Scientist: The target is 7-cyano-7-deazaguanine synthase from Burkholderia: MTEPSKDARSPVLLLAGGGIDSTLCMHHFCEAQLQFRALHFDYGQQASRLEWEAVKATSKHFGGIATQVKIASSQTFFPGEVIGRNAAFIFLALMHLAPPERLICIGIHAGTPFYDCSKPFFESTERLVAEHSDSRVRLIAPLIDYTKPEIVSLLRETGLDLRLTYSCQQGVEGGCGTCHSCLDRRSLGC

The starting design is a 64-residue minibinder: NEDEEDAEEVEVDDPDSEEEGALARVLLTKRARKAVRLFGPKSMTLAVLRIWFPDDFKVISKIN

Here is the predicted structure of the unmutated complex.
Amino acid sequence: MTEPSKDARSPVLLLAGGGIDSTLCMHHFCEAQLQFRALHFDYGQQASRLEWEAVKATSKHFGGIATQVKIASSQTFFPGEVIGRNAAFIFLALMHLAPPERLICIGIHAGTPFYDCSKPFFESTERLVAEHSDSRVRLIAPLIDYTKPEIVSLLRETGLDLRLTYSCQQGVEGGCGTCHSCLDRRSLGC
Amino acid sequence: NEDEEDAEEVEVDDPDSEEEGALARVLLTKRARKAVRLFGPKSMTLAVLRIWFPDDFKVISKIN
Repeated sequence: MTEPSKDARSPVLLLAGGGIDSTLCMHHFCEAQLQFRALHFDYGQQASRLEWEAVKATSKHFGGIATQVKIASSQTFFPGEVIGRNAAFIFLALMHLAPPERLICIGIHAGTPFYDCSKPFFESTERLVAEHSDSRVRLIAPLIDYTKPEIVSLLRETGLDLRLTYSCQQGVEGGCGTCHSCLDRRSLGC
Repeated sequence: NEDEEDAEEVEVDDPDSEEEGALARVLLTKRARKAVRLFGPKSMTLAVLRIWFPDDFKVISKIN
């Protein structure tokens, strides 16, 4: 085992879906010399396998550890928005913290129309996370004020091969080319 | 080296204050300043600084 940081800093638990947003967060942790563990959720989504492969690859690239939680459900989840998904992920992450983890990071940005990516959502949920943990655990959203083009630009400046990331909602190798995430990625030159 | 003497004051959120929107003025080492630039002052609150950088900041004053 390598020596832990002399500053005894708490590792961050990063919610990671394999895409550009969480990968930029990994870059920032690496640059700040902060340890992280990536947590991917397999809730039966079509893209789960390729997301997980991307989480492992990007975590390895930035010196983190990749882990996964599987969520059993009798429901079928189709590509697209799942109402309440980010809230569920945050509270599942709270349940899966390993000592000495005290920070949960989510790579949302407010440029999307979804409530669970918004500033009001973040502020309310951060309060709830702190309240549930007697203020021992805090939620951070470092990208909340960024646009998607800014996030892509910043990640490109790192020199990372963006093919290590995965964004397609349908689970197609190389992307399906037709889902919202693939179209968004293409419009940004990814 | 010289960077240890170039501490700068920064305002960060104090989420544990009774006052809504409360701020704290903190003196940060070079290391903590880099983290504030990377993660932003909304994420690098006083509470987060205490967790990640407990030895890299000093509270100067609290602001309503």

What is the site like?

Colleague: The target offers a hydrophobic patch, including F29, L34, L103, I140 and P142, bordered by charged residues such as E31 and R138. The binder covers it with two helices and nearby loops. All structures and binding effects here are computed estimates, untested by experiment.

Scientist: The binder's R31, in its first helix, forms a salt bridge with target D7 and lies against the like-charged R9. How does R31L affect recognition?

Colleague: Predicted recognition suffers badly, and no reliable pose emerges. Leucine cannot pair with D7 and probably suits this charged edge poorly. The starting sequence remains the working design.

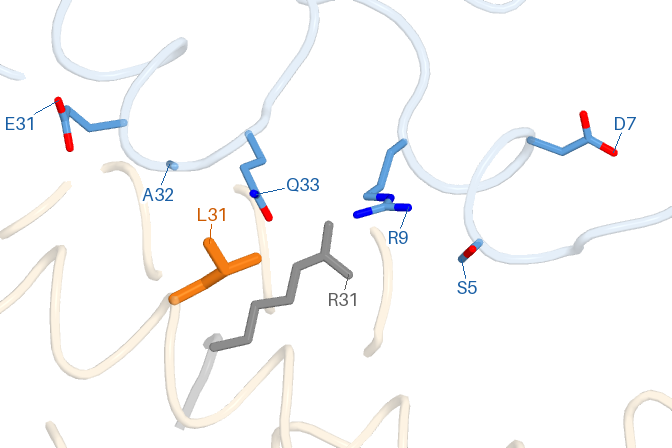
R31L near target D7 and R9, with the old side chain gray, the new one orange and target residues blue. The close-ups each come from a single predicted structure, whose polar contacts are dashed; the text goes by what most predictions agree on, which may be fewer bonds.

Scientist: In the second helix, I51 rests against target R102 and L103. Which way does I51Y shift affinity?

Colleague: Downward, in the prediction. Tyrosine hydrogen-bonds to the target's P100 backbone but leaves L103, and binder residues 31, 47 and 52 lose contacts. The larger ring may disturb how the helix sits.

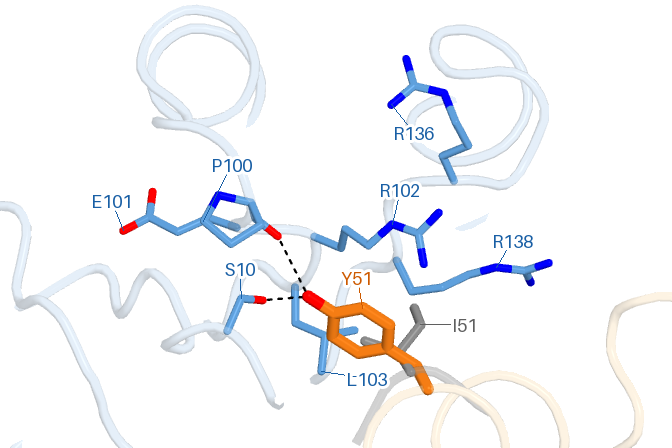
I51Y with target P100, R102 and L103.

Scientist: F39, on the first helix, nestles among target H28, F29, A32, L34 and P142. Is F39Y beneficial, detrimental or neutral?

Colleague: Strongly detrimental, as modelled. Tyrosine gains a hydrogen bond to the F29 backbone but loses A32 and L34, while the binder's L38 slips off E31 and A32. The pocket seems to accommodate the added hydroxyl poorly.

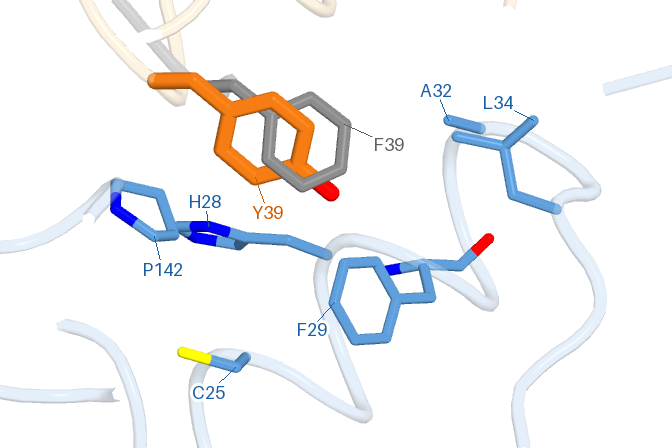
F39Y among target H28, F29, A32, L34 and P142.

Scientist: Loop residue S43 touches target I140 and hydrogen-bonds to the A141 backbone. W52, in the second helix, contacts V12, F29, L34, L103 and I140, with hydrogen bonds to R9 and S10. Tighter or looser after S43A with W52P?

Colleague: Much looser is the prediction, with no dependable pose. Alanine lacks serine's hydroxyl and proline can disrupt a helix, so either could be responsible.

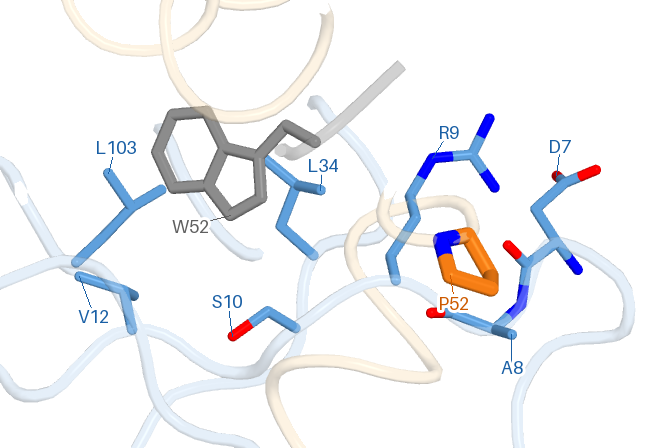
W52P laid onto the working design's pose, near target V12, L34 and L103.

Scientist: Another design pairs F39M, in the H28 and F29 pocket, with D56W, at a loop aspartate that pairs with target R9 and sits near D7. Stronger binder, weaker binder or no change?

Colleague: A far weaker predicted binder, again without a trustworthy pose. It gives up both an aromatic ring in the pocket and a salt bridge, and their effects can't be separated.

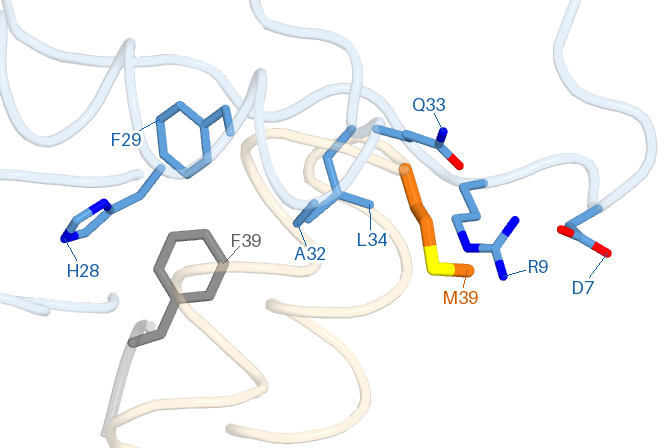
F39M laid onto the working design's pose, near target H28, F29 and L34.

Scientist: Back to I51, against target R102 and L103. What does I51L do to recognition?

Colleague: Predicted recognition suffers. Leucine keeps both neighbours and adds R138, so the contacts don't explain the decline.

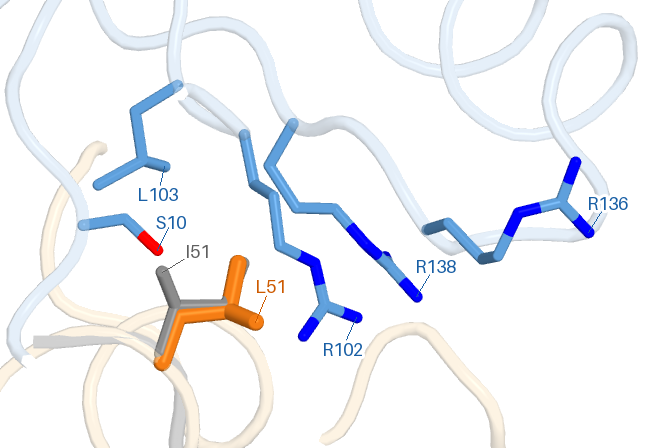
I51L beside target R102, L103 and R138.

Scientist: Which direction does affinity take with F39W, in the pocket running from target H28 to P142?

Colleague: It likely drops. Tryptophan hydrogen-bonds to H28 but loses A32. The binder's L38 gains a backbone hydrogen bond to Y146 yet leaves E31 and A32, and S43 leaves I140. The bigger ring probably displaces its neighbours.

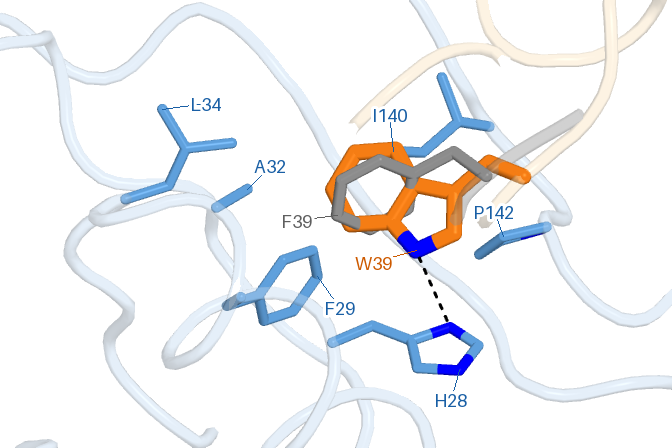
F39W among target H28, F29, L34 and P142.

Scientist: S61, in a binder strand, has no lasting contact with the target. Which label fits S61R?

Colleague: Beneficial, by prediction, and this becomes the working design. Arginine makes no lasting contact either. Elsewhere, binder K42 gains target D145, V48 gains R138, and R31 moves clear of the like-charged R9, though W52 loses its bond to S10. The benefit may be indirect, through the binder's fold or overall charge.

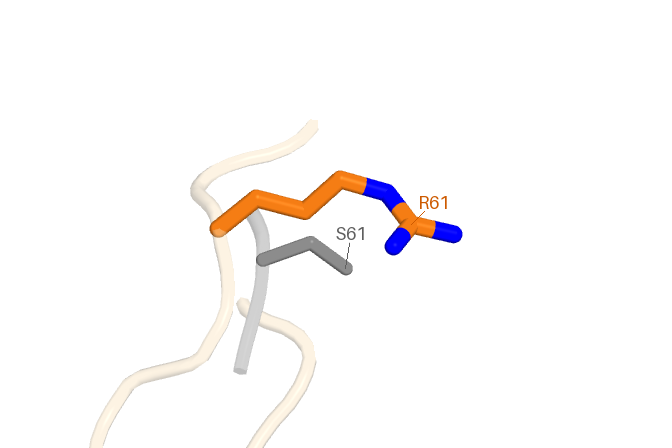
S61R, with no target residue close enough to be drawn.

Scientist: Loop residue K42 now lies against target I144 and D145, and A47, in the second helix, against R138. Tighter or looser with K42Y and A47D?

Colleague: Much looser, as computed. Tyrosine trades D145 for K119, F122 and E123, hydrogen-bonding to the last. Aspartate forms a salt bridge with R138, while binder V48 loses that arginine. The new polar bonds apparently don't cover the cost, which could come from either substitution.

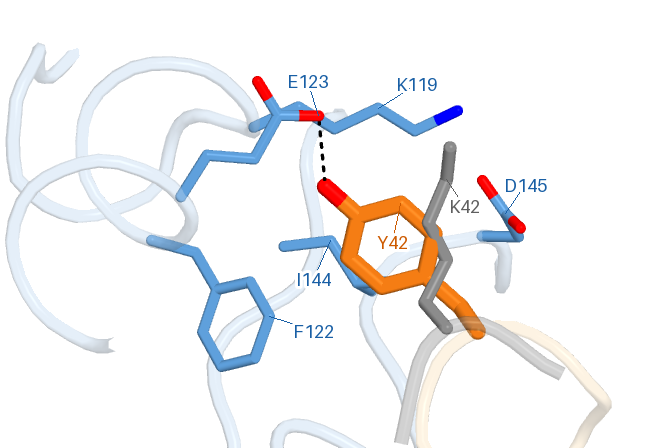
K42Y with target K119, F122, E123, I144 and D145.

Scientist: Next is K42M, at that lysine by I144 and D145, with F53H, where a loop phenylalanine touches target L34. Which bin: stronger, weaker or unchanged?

##########

[TASK DESCRIPTION]: List all lines from the entries that include the word "first".

[FINAL ANSWER]:
Scientist: The binder's R31, in its first helix, forms a salt bridge with target D7 and lies against the like-charged R9. How does R31L affect recognition?
Scientist: F39, on the first helix, nestles among target H28, F29, A32, L34 and P142. Is F39Y beneficial, detrimental or neutral?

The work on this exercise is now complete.